PROBLEM DETAILS: The entries below should be given again exactly, minus their pictures.

Items listed in a dataset:
# # # # #
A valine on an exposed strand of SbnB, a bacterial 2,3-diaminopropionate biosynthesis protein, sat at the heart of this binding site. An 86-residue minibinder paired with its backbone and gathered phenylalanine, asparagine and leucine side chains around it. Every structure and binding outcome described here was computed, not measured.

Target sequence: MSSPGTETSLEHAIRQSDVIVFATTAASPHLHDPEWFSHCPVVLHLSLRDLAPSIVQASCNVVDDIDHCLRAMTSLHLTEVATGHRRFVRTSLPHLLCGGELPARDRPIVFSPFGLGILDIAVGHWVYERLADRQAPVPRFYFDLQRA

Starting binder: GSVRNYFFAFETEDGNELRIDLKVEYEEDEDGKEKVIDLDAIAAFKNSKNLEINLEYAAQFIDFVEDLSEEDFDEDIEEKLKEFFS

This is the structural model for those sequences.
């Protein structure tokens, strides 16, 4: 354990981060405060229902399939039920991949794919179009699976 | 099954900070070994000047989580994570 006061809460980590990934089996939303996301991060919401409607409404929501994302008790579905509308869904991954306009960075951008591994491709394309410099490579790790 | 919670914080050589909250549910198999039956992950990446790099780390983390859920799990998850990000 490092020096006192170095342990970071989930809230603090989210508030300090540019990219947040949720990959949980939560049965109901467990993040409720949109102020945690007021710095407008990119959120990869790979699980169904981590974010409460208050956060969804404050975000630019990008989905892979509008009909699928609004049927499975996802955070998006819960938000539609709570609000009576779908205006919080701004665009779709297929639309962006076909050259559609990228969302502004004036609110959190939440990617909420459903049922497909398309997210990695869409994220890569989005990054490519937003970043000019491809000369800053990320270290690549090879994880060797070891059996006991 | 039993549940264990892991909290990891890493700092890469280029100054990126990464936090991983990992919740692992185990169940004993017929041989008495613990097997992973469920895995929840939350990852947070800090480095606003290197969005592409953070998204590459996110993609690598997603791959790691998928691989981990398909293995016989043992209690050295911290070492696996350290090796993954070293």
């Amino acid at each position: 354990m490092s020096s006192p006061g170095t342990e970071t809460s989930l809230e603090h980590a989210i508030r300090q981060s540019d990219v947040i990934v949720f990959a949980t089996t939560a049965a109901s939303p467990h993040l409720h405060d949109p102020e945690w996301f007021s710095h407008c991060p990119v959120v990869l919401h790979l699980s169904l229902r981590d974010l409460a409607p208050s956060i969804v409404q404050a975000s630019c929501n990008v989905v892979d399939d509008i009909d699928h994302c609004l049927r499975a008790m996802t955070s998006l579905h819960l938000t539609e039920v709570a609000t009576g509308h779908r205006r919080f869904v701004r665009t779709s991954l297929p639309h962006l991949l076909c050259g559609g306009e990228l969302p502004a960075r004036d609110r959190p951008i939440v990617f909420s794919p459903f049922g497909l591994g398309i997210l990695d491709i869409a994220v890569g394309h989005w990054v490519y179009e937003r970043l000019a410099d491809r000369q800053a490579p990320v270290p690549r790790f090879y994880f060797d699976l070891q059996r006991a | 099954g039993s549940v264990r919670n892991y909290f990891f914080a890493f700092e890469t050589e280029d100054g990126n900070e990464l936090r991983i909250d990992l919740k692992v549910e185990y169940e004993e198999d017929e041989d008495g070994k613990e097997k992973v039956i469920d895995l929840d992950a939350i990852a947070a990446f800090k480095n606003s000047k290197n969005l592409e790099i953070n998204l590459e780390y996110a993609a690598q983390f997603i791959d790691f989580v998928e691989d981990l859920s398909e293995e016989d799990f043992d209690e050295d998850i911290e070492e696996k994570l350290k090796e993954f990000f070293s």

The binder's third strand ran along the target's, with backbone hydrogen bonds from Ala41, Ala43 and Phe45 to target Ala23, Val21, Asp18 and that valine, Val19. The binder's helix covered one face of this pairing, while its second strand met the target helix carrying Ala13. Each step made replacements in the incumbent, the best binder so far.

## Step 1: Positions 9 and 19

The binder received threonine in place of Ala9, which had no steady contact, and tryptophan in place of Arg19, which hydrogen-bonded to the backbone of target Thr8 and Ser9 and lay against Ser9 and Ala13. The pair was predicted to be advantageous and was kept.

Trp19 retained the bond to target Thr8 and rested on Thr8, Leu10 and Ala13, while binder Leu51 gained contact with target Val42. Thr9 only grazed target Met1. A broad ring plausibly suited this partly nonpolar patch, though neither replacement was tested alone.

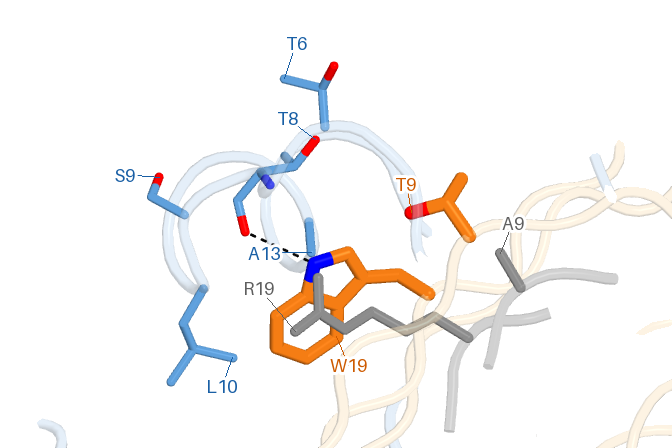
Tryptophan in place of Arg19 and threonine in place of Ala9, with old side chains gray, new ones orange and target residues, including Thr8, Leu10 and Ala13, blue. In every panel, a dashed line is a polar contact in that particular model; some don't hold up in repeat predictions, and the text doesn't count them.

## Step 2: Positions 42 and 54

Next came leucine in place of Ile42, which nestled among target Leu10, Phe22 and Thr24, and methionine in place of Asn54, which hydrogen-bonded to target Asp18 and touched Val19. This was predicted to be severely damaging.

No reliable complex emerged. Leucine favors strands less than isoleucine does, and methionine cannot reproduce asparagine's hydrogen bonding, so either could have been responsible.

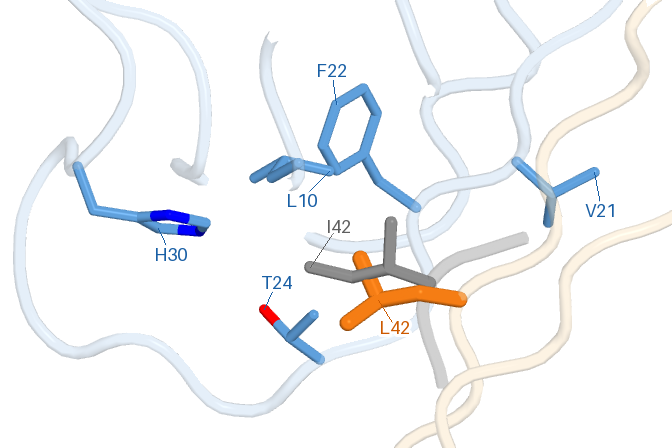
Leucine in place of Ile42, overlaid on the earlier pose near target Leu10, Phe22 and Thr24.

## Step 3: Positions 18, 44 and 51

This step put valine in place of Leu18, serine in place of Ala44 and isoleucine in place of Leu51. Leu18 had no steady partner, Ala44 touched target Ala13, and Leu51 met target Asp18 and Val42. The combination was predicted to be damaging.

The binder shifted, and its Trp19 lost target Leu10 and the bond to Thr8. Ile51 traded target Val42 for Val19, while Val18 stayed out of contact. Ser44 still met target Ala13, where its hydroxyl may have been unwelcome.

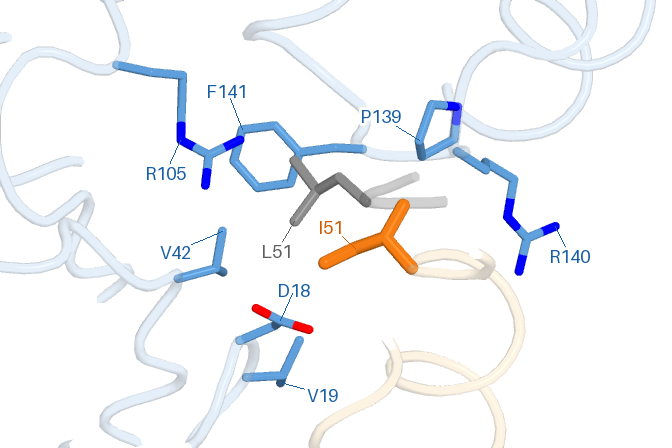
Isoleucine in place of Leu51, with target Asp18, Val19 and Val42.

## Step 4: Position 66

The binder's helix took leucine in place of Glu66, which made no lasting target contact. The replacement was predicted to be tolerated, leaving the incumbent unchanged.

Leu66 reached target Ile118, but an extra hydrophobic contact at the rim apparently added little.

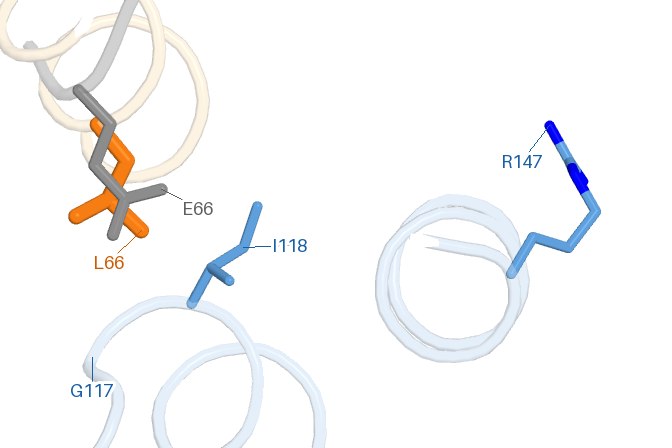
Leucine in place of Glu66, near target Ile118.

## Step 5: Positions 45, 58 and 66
# # # # #
SOLVED PROBLEM:
A valine on an exposed strand of SbnB, a bacterial 2,3-diaminopropionate biosynthesis protein, sat at the heart of this binding site. An 86-residue minibinder paired with its backbone and gathered phenylalanine, asparagine and leucine side chains around it. Every structure and binding outcome described here was computed, not measured.

Target sequence: MSSPGTETSLEHAIRQSDVIVFATTAASPHLHDPEWFSHCPVVLHLSLRDLAPSIVQASCNVVDDIDHCLRAMTSLHLTEVATGHRRFVRTSLPHLLCGGELPARDRPIVFSPFGLGILDIAVGHWVYERLADRQAPVPRFYFDLQRA

Starting binder: GSVRNYFFAFETEDGNELRIDLKVEYEEDEDGKEKVIDLDAIAAFKNSKNLEINLEYAAQFIDFVEDLSEEDFDEDIEEKLKEFFS

This is the structural model for those sequences.
């Protein structure tokens, strides 16, 4: 354990981060405060229902399939039920991949794919179009699976 | 099954900070070994000047989580994570 006061809460980590990934089996939303996301991060919401409607409404929501994302008790579905509308869904991954306009960075951008591994491709394309410099490579790790 | 919670914080050589909250549910198999039956992950990446790099780390983390859920799990998850990000 490092020096006192170095342990970071989930809230603090989210508030300090540019990219947040949720990959949980939560049965109901467990993040409720949109102020945690007021710095407008990119959120990869790979699980169904981590974010409460208050956060969804404050975000630019990008989905892979509008009909699928609004049927499975996802955070998006819960938000539609709570609000009576779908205006919080701004665009779709297929639309962006076909050259559609990228969302502004004036609110959190939440990617909420459903049922497909398309997210990695869409994220890569989005990054490519937003970043000019491809000369800053990320270290690549090879994880060797070891059996006991 | 039993549940264990892991909290990891890493700092890469280029100054990126990464936090991983990992919740692992185990169940004993017929041989008495613990097997992973469920895995929840939350990852947070800090480095606003290197969005592409953070998204590459996110993609690598997603791959790691998928691989981990398909293995016989043992209690050295911290070492696996350290090796993954070293």
């Amino acid at each position: 354990m490092s020096s006192p006061g170095t342990e970071t809460s989930l809230e603090h980590a989210i508030r300090q981060s540019d990219v947040i990934v949720f990959a949980t089996t939560a049965a109901s939303p467990h993040l409720h405060d949109p102020e945690w996301f007021s710095h407008c991060p990119v959120v990869l919401h790979l699980s169904l229902r981590d974010l409460a409607p208050s956060i969804v409404q404050a975000s630019c929501n990008v989905v892979d399939d509008i009909d699928h994302c609004l049927r499975a008790m996802t955070s998006l579905h819960l938000t539609e039920v709570a609000t009576g509308h779908r205006r919080f869904v701004r665009t779709s991954l297929p639309h962006l991949l076909c050259g559609g306009e990228l969302p502004a960075r004036d609110r959190p951008i939440v990617f909420s794919p459903f049922g497909l591994g398309i997210l990695d491709i869409a994220v890569g394309h989005w990054v490519y179009e937003r970043l000019a410099d491809r000369q800053a490579p990320v270290p690549r790790f090879y994880f060797d699976l070891q059996r006991a | 099954g039993s549940v264990r919670n892991y909290f990891f914080a890493f700092e890469t050589e280029d100054g990126n900070e990464l936090r991983i909250d990992l919740k692992v549910e185990y169940e004993e198999d017929e041989d008495g070994k613990e097997k992973v039956i469920d895995l929840d992950a939350i990852a947070a990446f800090k480095n606003s000047k290197n969005l592409e790099i953070n998204l590459e780390y996110a993609a690598q983390f997603i791959d790691f989580v998928e691989d981990l859920s398909e293995e016989d799990f043992d209690e050295d998850i911290e070492e696996k994570l350290k090796e993954f990000f070293s």

The binder's third strand ran along the target's, with backbone hydrogen bonds from Ala41, Ala43 and Phe45 to target Ala23, Val21, Asp18 and that valine, Val19. The binder's helix covered one face of this pairing, while its second strand met the target helix carrying Ala13. Each step made replacements in the incumbent, the best binder so far.

## Step 1: Positions 9 and 19

The binder received threonine in place of Ala9, which had no steady contact, and tryptophan in place of Arg19, which hydrogen-bonded to the backbone of target Thr8 and Ser9 and lay against Ser9 and Ala13. The pair was predicted to be advantageous and was kept.

Trp19 retained the bond to target Thr8 and rested on Thr8, Leu10 and Ala13, while binder Leu51 gained contact with target Val42. Thr9 only grazed target Met1. A broad ring plausibly suited this partly nonpolar patch, though neither replacement was tested alone.

Tryptophan in place of Arg19 and threonine in place of Ala9, with old side chains gray, new ones orange and target residues, including Thr8, Leu10 and Ala13, blue. In every panel, a dashed line is a polar contact in that particular model; some don't hold up in repeat predictions, and the text doesn't count them.

## Step 2: Positions 42 and 54

Next came leucine in place of Ile42, which nestled among target Leu10, Phe22 and Thr24, and methionine in place of Asn54, which hydrogen-bonded to target Asp18 and touched Val19. This was predicted to be severely damaging.

No reliable complex emerged. Leucine favors strands less than isoleucine does, and methionine cannot reproduce asparagine's hydrogen bonding, so either could have been responsible.

Leucine in place of Ile42, overlaid on the earlier pose near target Leu10, Phe22 and Thr24.

## Step 3: Positions 18, 44 and 51

This step put valine in place of Leu18, serine in place of Ala44 and isoleucine in place of Leu51. Leu18 had no steady partner, Ala44 touched target Ala13, and Leu51 met target Asp18 and Val42. The combination was predicted to be damaging.

The binder shifted, and its Trp19 lost target Leu10 and the bond to Thr8. Ile51 traded target Val42 for Val19, while Val18 stayed out of contact. Ser44 still met target Ala13, where its hydroxyl may have been unwelcome.

Isoleucine in place of Leu51, with target Asp18, Val19 and Val42.

## Step 4: Position 66

The binder's helix took leucine in place of Glu66, which made no lasting target contact. The replacement was predicted to be tolerated, leaving the incumbent unchanged.

Leu66 reached target Ile118, but an extra hydrophobic contact at the rim apparently added little.

Leucine in place of Glu66, near target Ile118.

## Step 5: Positions 45, 58 and 66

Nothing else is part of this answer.